Wairarapa school nurtures muddy paddock into thriving wetland

  • Published Date 15 Sep 2020

Kahutara School is fostering students' connection with te taiao (nature) by developing a wetland to encourage biodiversity back to the local area, following the school's participation in the Whitebait Connection programme.

The programme was led by Mountains to Sea Wellington and supported by Greater Wellington Regional Council. Greater Wellington biodiversity advisor, Micheline Evans says, "Since the land donation by the grandparents of a former student in 2017, the restoration work has been integrated into the school's curriculum with students learning about the wetland and getting involved in seasonal planting and monitoring.

"Three years on, students are already witnessing positive changes in their local wetland ­- with flourishing locally sourced kōwhai, kahikatea, harakeke, cabbage trees, black beech and frequent visits from kotare, ducks and the occasional white heron."

The message is clear that educational and environmental projects provide practical opportunities to support the student's wellbeing and ultimately set our region up for success by leaving a healthy and thriving biodiversity legacy.

Kahutara School deputy principal, Hamish McRae says, "It's the small things like our students all picking a tree to research and name that build their sense of connection and belonging with the area.

"Some of these children will grow up to become farmers, so it's awesome they can begin to appreciate the value of these activities.

"We can see children making connections between the conservation work they are already doing on their family farms, like trapping and planting."

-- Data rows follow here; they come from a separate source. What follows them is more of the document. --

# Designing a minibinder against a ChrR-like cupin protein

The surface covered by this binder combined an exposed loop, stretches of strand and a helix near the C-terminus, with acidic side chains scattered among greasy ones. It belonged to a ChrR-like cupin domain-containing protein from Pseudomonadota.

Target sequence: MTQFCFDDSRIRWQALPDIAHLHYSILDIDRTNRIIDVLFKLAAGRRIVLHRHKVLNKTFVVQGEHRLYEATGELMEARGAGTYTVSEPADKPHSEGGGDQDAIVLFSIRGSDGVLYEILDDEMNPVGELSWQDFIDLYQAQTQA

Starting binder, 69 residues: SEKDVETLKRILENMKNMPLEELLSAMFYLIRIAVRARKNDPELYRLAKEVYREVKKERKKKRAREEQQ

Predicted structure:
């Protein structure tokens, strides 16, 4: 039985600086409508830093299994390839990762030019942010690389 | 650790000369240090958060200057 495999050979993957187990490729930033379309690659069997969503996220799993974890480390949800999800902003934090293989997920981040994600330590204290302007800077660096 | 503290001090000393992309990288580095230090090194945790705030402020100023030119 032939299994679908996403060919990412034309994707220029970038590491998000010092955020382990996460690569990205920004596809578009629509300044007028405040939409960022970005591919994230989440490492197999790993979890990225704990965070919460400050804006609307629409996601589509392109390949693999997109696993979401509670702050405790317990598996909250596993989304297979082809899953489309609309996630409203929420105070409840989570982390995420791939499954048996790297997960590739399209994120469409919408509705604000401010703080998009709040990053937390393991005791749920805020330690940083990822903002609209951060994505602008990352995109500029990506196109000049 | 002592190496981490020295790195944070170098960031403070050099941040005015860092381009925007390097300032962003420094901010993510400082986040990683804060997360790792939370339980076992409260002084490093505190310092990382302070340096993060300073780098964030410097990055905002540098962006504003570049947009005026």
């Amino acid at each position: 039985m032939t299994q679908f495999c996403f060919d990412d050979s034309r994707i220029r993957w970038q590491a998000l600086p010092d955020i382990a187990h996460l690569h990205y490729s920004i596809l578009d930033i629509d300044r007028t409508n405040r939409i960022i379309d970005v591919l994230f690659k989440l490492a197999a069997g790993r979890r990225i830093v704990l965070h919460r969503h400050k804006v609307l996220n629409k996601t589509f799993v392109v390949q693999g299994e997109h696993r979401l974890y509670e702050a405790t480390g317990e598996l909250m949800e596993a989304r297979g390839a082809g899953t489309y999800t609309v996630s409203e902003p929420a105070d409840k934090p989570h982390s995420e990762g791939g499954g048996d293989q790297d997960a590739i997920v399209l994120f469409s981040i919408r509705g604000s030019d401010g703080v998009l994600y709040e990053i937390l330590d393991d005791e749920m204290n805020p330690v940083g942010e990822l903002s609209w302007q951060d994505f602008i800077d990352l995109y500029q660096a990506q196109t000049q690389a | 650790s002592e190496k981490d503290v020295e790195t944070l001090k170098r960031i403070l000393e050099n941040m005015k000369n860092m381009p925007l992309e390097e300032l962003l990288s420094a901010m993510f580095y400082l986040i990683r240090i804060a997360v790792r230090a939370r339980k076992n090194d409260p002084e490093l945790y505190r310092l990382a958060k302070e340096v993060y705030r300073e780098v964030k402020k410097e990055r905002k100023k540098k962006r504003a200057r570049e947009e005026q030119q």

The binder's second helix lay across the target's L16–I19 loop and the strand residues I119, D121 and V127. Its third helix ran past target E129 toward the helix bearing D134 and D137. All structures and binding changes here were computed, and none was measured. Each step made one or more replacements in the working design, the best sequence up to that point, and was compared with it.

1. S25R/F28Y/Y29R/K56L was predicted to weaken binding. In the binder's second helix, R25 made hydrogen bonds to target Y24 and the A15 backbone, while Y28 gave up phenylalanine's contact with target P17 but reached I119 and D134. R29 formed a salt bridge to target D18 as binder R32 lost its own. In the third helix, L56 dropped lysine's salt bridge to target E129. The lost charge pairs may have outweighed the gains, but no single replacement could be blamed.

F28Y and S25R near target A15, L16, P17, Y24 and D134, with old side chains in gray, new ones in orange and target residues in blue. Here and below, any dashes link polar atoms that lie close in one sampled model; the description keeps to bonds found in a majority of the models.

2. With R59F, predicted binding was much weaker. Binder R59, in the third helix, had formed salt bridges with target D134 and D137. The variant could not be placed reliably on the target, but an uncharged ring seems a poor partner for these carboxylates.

Mr McRae says Kahutara School couldn't have transformed this once-was muddy paddock into a thriving ecosystem without the further support of numerous community groups, such as South Wairarapa Rotary and Featherston's Own Charitable Trust. 

The school has also used the programme to reel in a range of experts to inspire the students. A recent visit from Scottish dragonfly experts, Ruary MacKenzie Dodds and Kari de Koenigswarter, helped students discover that the wetland is a hotspot of baron dragonfly larvae. 

And the school's good work doesn't stop there, with a community track around the wetland in the final stages and future plans to include QR codes on the trees for visitors to learn about species' history.

Greater Wellington councillor, Adrienne Staples says, "The young generation is paving the way for a greener, healthier and a more resilient future through kaupapa like these.

"We hope Kahutara School inspires others to start their own projects, whether it's getting involved in sustainable school programmes, planting, trapping or looking after a wetland."

This ongoing educational project is one of many initiatives that Greater Wellington has supported as part of the Wairarapa Moana Wetlands Project, a collaboration between Ngāti Kahungunu ki Wairarapa, Rangitāne o Wairarapa, Greater Wellington, the Department of Conservation and South Wairarapa District Council.